Мюссе усматривал в драме и театре две линии развития, до XIX в. не пересекавшиеся: от античности к Корнелю и Расину и от Шекспира и Кальдерона к романтикам. Он тонко уловил, что Рашель, его современница, играющая в трагедиях XVII в., своей игрой возвращается не к классическому французскому, а к классическому античному искусству. В античности представление о Мойре–судьбе лишено трагизма. Человек спокойно подчиняется судьбе. Он обязан в отпущенный ему срок свершить и закончить то, что назначено судьбой. Рок лишь постоянно напоминает ему, что пора действовать.
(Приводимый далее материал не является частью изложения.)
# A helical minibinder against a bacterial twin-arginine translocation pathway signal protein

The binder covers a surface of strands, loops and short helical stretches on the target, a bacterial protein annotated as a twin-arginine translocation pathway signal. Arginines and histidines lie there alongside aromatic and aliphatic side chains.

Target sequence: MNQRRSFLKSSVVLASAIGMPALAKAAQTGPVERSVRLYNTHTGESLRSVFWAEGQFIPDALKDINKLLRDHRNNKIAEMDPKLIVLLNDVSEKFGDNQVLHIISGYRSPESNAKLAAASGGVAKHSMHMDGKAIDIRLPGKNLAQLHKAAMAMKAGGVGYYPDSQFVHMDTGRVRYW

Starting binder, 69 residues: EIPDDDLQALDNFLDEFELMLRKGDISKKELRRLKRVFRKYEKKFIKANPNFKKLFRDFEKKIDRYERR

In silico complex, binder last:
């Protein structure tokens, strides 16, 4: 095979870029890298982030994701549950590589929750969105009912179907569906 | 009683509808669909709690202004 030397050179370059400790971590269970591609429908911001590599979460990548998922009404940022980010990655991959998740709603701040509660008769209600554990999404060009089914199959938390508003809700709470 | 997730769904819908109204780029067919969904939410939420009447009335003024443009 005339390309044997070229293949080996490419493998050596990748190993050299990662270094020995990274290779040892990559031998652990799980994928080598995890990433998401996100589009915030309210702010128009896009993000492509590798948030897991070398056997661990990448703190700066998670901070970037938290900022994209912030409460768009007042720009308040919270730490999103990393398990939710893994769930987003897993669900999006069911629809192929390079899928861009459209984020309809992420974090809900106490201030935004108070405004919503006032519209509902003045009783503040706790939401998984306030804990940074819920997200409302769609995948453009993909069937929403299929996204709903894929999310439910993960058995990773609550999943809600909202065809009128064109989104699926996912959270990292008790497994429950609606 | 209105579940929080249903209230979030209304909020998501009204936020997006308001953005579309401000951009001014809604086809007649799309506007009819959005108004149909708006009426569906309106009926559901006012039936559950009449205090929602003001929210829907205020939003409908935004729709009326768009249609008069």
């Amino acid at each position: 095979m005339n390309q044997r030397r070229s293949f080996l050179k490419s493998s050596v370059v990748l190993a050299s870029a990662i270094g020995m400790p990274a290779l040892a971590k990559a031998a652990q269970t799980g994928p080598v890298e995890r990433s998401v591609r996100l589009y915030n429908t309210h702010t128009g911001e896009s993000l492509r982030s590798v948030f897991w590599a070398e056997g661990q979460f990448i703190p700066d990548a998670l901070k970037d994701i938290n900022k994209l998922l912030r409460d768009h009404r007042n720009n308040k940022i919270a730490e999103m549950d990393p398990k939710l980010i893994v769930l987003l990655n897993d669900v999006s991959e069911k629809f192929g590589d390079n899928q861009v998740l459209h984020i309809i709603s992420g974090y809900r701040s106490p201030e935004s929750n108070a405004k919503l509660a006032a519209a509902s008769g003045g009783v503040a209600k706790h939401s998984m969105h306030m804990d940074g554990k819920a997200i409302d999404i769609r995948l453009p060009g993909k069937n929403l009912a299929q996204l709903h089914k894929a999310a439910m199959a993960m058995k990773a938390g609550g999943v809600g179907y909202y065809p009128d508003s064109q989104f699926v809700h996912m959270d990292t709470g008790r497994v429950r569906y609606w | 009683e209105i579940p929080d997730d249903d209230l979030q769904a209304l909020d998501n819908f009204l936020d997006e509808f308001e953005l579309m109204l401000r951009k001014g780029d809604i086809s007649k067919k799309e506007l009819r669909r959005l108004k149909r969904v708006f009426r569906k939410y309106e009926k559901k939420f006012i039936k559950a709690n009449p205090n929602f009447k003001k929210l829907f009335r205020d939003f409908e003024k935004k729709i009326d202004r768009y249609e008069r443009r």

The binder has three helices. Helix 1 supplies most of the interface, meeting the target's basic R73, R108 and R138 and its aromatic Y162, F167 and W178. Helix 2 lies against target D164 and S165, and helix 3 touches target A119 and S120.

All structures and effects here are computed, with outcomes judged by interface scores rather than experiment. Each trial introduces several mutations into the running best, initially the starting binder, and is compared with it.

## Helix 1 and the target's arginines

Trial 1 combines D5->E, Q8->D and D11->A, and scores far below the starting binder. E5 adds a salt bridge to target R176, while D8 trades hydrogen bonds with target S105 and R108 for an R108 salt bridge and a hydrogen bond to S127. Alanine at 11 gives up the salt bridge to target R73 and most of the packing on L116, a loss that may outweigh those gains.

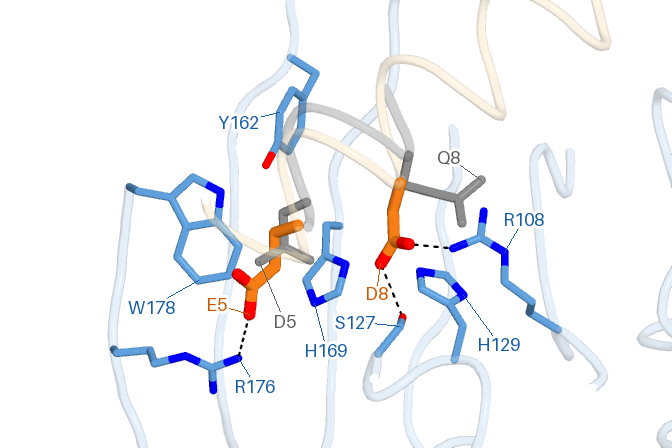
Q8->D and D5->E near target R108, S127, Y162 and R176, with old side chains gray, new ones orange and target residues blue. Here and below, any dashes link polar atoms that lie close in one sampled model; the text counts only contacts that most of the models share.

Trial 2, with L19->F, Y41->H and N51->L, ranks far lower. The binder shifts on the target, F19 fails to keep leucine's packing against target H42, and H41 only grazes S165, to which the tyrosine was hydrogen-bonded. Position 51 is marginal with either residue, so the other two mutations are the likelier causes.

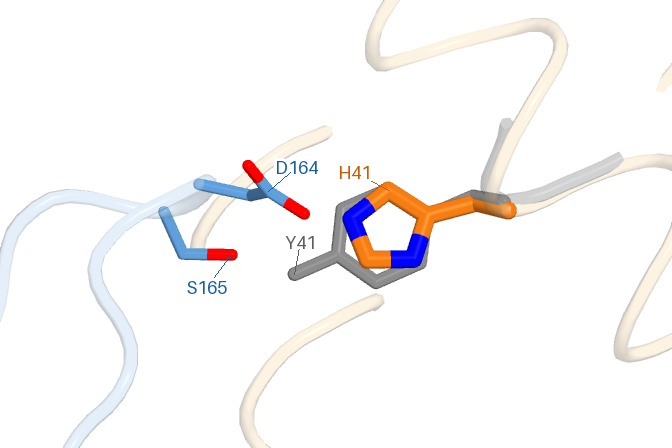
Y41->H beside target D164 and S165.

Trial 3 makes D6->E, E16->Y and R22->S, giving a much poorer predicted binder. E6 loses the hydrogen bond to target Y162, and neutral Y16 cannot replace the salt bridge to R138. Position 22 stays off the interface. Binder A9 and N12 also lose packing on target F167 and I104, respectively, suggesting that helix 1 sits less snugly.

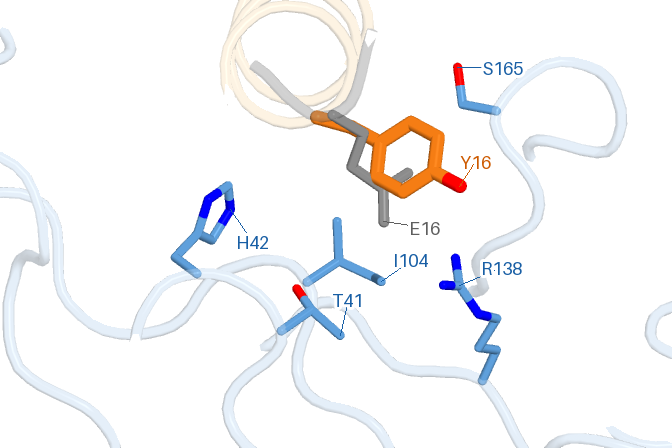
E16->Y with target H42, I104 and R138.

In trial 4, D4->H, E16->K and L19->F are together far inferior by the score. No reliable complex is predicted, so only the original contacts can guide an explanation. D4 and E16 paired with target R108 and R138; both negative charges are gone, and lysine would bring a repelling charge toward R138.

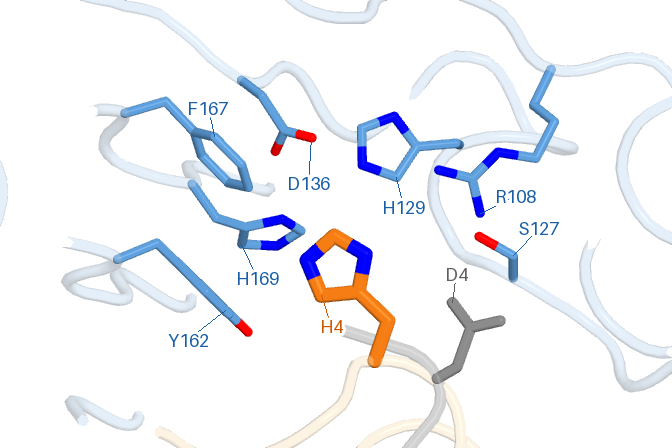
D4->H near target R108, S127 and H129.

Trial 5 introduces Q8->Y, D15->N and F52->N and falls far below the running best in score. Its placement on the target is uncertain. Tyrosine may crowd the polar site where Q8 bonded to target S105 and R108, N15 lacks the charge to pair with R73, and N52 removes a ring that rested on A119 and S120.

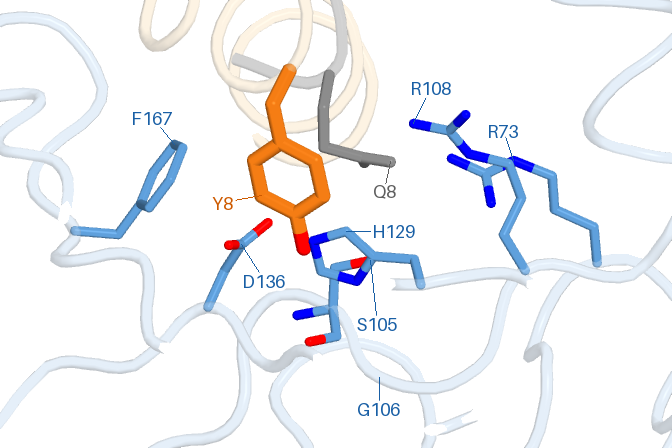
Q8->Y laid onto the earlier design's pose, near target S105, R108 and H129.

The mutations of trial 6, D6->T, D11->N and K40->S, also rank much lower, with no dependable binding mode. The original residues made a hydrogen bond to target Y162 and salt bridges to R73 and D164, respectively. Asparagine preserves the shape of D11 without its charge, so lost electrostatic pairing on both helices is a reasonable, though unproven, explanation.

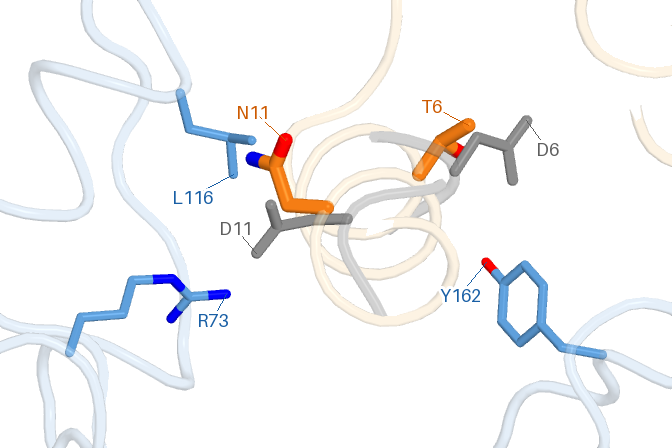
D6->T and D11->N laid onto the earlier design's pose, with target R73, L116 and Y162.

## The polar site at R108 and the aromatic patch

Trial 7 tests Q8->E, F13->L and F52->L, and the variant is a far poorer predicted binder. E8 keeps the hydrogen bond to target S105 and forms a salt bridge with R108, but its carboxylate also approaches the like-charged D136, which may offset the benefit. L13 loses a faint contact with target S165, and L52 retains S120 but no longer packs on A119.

Только после того как он выполнит предначертанное, боги вынесут ему приговор, и тогда он покорится их воле.

Фатальная жестокость судьбы была изобретением нового времени, и особенно романтической эпохи, когда страх смерти, не столько физической, сколько духовной, умерщвления своего «я», человеческого в человеке, расщепленном, углубленном в себя, – этот страх лишил романтического героя цельности, легко переходил в истерию.

Рашель вернется к истокам трагического конфликта, характеры, оживленные ею, обретут монолитность античных героев. Дело оказывается совершенно не в том, к примеру, обречена или нет Камилла, но только в том, что иной жизненный выбор равносилен измене собственной природе. «Невозможная» трагическая жизнь героинь Рашели на сцене наполняется новым смыслом, поскольку является единственным способом утверждения своего места в мире.